Au bout de ce processus, il y a le produit : sera-ce une histoire, un graphique ou une visualisation, et quels outils allons-nous utiliser ? Nous employons principalement des outils gratuits qui nous permettent de produire quelque chose rapidement. Les graphiques plus sophistiqués sont produits par notre équipe de développement. Ainsi, nous utilisons couramment des Google Charts pour les graphiques les plus simples, ou Google Fusion Tables pour créer des cartes en toute facilité.

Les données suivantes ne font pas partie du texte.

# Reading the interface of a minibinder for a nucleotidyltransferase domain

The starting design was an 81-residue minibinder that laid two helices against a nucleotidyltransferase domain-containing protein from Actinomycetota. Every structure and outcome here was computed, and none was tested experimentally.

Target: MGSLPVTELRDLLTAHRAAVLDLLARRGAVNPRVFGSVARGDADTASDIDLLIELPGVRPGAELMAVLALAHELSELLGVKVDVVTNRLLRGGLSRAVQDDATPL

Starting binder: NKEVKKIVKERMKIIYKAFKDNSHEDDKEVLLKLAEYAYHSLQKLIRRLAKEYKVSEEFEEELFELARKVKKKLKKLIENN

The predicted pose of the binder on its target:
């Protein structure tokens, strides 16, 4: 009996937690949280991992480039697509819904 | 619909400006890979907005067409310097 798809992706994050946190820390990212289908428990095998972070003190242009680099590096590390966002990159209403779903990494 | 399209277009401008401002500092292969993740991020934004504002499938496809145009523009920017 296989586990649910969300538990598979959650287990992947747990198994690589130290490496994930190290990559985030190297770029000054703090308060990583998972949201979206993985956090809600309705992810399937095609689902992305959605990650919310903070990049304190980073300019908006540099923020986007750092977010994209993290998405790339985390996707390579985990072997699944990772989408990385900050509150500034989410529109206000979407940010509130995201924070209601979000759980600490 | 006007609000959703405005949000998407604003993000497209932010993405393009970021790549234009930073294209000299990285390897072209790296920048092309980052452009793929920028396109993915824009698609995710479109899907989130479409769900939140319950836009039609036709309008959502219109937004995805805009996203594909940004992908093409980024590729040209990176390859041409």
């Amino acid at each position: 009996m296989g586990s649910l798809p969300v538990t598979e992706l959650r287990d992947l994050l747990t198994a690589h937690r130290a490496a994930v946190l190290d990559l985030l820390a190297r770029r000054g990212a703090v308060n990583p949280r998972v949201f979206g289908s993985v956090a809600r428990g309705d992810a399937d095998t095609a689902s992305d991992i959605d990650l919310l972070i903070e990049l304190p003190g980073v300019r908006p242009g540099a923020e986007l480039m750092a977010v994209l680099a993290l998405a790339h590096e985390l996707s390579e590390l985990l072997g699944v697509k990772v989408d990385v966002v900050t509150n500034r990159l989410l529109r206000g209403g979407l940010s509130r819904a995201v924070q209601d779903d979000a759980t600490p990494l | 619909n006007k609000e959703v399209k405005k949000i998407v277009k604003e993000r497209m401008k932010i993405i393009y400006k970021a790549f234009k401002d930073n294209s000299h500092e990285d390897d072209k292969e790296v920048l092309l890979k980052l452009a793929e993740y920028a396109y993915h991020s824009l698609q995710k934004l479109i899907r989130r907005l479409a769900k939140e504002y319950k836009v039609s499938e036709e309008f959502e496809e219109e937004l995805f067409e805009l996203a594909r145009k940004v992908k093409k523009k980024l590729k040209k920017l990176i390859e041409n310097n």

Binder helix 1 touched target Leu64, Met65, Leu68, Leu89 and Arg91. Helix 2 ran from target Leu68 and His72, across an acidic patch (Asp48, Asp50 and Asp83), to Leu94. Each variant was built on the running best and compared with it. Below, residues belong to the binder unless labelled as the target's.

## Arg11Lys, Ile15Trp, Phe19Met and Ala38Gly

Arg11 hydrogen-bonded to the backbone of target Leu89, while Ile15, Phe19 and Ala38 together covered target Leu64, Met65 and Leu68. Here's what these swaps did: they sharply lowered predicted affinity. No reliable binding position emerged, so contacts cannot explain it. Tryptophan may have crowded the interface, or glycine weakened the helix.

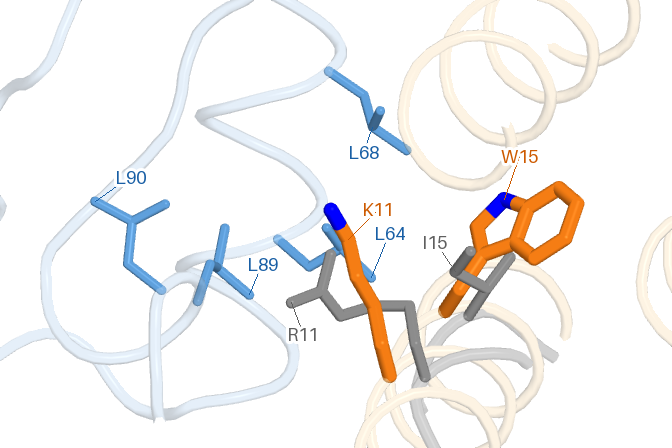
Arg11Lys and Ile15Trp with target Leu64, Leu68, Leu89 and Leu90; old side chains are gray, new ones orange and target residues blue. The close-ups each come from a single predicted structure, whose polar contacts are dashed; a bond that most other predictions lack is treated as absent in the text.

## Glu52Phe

On pourrait croire que c’est novateur, mais ça ne l’est vraiment pas. Dans la toute première édition du Manchester Guardian (le samedi 5 mai 1821), les nouvelles étaient au verso, comme dans tous les journaux de l’époque. Le premier élément sur la couverture était un avis de recherche pour un labrador égaré. Au milieu des histoires et des extraits de poésie, un tiers de la quatrième de couverture était occupé par des faits : un tableau complet des frais de scolarité dans la région « encore jamais dévoilé au public », écrit « NH ».

NH voulait que ses données soient publiées pour ne pas les laisser rapporter par des gens d’église incompétents en la matière. Il exprimait sa motivation en ces termes : « De telles informations sont précieuses, car sans savoir dans quelle mesure l’éducation prévaut, les meilleures opinions pouvant être formées sur la condition et le progrès futur de la société seront nécessairement incorrectes. » En d’autres termes, si les gens ne savent pas ce qui se passe autour d’eux, comment la société pourrait-elle s’améliorer ?

Je ne peux pas trouver de meilleure raison à faire ce que nous essayons de faire. Des informations qui étaient autrefois rapportées en quatrième de couverture peuvent aujourd’hui paraître à la une.